RECORDED DATA START

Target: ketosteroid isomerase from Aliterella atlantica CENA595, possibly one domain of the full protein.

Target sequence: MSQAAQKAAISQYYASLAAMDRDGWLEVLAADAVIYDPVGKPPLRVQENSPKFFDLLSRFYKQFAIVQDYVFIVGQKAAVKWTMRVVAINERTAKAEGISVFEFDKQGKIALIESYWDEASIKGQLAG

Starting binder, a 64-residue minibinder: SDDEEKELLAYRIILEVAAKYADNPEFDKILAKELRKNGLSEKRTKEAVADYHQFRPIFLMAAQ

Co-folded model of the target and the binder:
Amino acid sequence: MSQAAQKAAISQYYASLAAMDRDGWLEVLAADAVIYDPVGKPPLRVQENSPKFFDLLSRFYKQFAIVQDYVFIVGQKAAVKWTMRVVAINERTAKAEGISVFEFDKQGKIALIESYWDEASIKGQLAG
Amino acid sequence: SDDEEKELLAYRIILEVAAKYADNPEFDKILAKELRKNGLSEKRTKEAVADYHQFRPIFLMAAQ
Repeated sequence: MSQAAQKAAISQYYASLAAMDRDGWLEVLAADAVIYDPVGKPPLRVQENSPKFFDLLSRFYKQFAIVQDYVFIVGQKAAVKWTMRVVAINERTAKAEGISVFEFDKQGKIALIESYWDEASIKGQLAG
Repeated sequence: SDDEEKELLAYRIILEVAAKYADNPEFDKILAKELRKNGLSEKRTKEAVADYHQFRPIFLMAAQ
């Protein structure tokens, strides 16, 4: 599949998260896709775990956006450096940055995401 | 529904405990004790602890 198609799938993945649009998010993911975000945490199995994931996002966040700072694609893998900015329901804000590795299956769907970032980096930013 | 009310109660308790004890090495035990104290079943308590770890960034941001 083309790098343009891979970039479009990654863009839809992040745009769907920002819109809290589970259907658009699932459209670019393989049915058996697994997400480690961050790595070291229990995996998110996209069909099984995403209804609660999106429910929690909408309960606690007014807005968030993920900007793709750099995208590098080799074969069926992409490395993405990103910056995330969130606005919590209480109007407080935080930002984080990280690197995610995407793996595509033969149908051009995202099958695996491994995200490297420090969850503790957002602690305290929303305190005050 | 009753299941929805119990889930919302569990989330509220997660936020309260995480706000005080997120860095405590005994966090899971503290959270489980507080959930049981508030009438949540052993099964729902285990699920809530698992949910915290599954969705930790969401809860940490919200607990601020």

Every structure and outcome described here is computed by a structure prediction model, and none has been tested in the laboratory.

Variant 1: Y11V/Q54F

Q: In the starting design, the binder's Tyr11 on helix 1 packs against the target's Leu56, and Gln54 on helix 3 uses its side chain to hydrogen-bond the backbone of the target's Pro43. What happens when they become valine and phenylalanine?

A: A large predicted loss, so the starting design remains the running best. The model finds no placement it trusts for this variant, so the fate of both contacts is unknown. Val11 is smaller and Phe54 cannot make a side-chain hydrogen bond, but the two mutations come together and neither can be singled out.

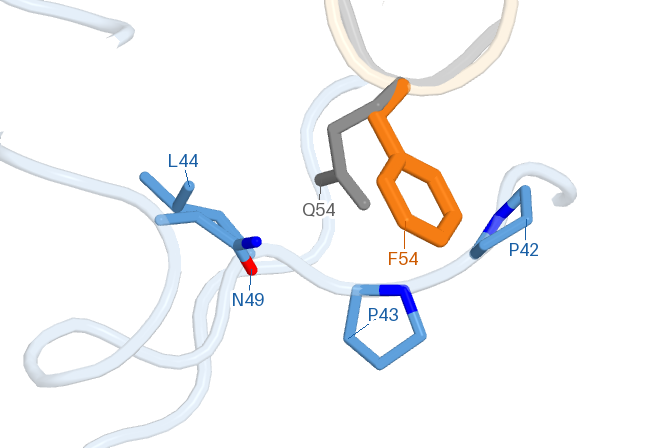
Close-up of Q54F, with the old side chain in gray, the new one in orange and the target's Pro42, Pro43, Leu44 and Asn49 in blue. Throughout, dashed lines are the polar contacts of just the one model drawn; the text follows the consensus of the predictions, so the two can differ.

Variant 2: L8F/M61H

RECORDED DATA END

- ASSIGNMENT:
Retype only this portion of the data above: the line containing "Every structure and", the line containing "A: A large predicted", and all lines between them, exactly.

- TASK RESPONSE:
Every structure and outcome described here is computed by a structure prediction model, and none has been tested in the laboratory.

Variant 1: Y11V/Q54F

Q: In the starting design, the binder's Tyr11 on helix 1 packs against the target's Leu56, and Gln54 on helix 3 uses its side chain to hydrogen-bond the backbone of the target's Pro43. What happens when they become valine and phenylalanine?

A: A large predicted loss, so the starting design remains the running best. The model finds no placement it trusts for this variant, so the fate of both contacts is unknown. Val11 is smaller and Phe54 cannot make a side-chain hydrogen bond, but the two mutations come together and neither can be singled out.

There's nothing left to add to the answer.